[[ Data, beginning ]]

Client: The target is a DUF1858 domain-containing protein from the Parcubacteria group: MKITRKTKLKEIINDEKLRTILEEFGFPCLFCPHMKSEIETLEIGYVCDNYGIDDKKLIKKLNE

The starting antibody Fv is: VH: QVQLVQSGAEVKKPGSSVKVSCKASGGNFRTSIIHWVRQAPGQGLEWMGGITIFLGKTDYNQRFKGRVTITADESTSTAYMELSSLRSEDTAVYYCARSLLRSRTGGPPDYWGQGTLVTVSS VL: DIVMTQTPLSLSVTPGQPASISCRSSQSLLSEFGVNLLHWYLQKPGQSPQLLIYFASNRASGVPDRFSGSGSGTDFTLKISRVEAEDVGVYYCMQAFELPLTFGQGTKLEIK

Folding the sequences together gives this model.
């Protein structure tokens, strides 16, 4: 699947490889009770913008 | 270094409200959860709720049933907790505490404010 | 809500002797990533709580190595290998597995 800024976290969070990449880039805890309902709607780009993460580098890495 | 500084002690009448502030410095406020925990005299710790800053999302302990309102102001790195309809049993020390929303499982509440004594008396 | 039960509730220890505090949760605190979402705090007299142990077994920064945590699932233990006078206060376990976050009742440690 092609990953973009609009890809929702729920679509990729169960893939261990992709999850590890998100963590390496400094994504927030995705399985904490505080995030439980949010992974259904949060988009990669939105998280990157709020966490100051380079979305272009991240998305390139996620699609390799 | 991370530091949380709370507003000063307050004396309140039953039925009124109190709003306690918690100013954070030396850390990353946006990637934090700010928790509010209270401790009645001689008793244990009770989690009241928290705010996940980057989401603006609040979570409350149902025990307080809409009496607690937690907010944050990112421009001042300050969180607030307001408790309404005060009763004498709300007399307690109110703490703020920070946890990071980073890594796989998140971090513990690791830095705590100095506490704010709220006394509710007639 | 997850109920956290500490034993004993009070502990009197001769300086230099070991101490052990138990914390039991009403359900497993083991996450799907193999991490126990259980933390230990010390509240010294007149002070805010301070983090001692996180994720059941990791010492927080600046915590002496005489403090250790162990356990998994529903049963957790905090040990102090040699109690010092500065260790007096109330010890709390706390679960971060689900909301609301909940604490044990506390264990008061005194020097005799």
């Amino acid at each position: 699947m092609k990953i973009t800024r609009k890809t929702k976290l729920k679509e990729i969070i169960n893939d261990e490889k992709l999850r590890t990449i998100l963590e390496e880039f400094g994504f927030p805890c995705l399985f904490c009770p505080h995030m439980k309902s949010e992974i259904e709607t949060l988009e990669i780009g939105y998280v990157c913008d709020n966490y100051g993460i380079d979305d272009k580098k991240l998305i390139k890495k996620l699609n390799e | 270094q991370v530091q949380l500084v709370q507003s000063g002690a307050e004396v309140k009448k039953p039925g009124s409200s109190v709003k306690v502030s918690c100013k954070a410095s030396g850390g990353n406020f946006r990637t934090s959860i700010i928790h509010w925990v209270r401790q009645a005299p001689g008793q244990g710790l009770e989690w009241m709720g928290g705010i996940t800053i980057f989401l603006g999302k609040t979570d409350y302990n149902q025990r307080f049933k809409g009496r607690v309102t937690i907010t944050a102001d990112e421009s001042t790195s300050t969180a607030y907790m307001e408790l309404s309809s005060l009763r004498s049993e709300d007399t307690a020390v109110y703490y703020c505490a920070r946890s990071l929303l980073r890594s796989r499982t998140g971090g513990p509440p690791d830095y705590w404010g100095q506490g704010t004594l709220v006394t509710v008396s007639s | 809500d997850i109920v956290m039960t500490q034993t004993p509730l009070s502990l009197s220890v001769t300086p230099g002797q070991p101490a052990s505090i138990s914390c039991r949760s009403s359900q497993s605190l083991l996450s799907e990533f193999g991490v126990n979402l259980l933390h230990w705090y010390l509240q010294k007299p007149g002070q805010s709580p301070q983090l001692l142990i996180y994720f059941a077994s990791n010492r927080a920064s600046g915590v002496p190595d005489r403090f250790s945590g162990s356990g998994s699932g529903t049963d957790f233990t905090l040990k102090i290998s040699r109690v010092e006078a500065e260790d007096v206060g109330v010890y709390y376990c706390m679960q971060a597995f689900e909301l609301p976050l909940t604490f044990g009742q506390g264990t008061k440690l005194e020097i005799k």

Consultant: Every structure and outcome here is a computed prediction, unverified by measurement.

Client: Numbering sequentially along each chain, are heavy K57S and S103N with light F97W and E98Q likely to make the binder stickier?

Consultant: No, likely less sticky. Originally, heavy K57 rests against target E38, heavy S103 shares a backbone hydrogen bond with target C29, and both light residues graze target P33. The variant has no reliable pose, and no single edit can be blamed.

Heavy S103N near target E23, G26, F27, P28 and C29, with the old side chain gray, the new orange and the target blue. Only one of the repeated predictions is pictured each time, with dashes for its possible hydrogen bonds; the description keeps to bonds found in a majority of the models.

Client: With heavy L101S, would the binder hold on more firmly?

[[ Data, end ]]

## What is expected:
Once you have read the records, write every one of them out again exactly.

## Exercise solution:
Client: The target is a DUF1858 domain-containing protein from the Parcubacteria group: MKITRKTKLKEIINDEKLRTILEEFGFPCLFCPHMKSEIETLEIGYVCDNYGIDDKKLIKKLNE

The starting antibody Fv is: VH: QVQLVQSGAEVKKPGSSVKVSCKASGGNFRTSIIHWVRQAPGQGLEWMGGITIFLGKTDYNQRFKGRVTITADESTSTAYMELSSLRSEDTAVYYCARSLLRSRTGGPPDYWGQGTLVTVSS VL: DIVMTQTPLSLSVTPGQPASISCRSSQSLLSEFGVNLLHWYLQKPGQSPQLLIYFASNRASGVPDRFSGSGSGTDFTLKISRVEAEDVGVYYCMQAFELPLTFGQGTKLEIK

Folding the sequences together gives this model.
């Protein structure tokens, strides 16, 4: 699947490889009770913008 | 270094409200959860709720049933907790505490404010 | 809500002797990533709580190595290998597995 800024976290969070990449880039805890309902709607780009993460580098890495 | 500084002690009448502030410095406020925990005299710790800053999302302990309102102001790195309809049993020390929303499982509440004594008396 | 039960509730220890505090949760605190979402705090007299142990077994920064945590699932233990006078206060376990976050009742440690 092609990953973009609009890809929702729920679509990729169960893939261990992709999850590890998100963590390496400094994504927030995705399985904490505080995030439980949010992974259904949060988009990669939105998280990157709020966490100051380079979305272009991240998305390139996620699609390799 | 991370530091949380709370507003000063307050004396309140039953039925009124109190709003306690918690100013954070030396850390990353946006990637934090700010928790509010209270401790009645001689008793244990009770989690009241928290705010996940980057989401603006609040979570409350149902025990307080809409009496607690937690907010944050990112421009001042300050969180607030307001408790309404005060009763004498709300007399307690109110703490703020920070946890990071980073890594796989998140971090513990690791830095705590100095506490704010709220006394509710007639 | 997850109920956290500490034993004993009070502990009197001769300086230099070991101490052990138990914390039991009403359900497993083991996450799907193999991490126990259980933390230990010390509240010294007149002070805010301070983090001692996180994720059941990791010492927080600046915590002496005489403090250790162990356990998994529903049963957790905090040990102090040699109690010092500065260790007096109330010890709390706390679960971060689900909301609301909940604490044990506390264990008061005194020097005799």
């Amino acid at each position: 699947m092609k990953i973009t800024r609009k890809t929702k976290l729920k679509e990729i969070i169960n893939d261990e490889k992709l999850r590890t990449i998100l963590e390496e880039f400094g994504f927030p805890c995705l399985f904490c009770p505080h995030m439980k309902s949010e992974i259904e709607t949060l988009e990669i780009g939105y998280v990157c913008d709020n966490y100051g993460i380079d979305d272009k580098k991240l998305i390139k890495k996620l699609n390799e | 270094q991370v530091q949380l500084v709370q507003s000063g002690a307050e004396v309140k009448k039953p039925g009124s409200s109190v709003k306690v502030s918690c100013k954070a410095s030396g850390g990353n406020f946006r990637t934090s959860i700010i928790h509010w925990v209270r401790q009645a005299p001689g008793q244990g710790l009770e989690w009241m709720g928290g705010i996940t800053i980057f989401l603006g999302k609040t979570d409350y302990n149902q025990r307080f049933k809409g009496r607690v309102t937690i907010t944050a102001d990112e421009s001042t790195s300050t969180a607030y907790m307001e408790l309404s309809s005060l009763r004498s049993e709300d007399t307690a020390v109110y703490y703020c505490a920070r946890s990071l929303l980073r890594s796989r499982t998140g971090g513990p509440p690791d830095y705590w404010g100095q506490g704010t004594l709220v006394t509710v008396s007639s | 809500d997850i109920v956290m039960t500490q034993t004993p509730l009070s502990l009197s220890v001769t300086p230099g002797q070991p101490a052990s505090i138990s914390c039991r949760s009403s359900q497993s605190l083991l996450s799907e990533f193999g991490v126990n979402l259980l933390h230990w705090y010390l509240q010294k007299p007149g002070q805010s709580p301070q983090l001692l142990i996180y994720f059941a077994s990791n010492r927080a920064s600046g915590v002496p190595d005489r403090f250790s945590g162990s356990g998994s699932g529903t049963d957790f233990t905090l040990k102090i290998s040699r109690v010092e006078a500065e260790d007096v206060g109330v010890y709390y376990c706390m679960q971060a597995f689900e909301l609301p976050l909940t604490f044990g009742q506390g264990t008061k440690l005194e020097i005799k």

Consultant: Every structure and outcome here is a computed prediction, unverified by measurement.

Client: Numbering sequentially along each chain, are heavy K57S and S103N with light F97W and E98Q likely to make the binder stickier?

Consultant: No, likely less sticky. Originally, heavy K57 rests against target E38, heavy S103 shares a backbone hydrogen bond with target C29, and both light residues graze target P33. The variant has no reliable pose, and no single edit can be blamed.

Heavy S103N near target E23, G26, F27, P28 and C29, with the old side chain gray, the new orange and the target blue. Only one of the repeated predictions is pictured each time, with dashes for its possible hydrogen bonds; the description keeps to bonds found in a majority of the models.

Client: With heavy L101S, would the binder hold on more firmly?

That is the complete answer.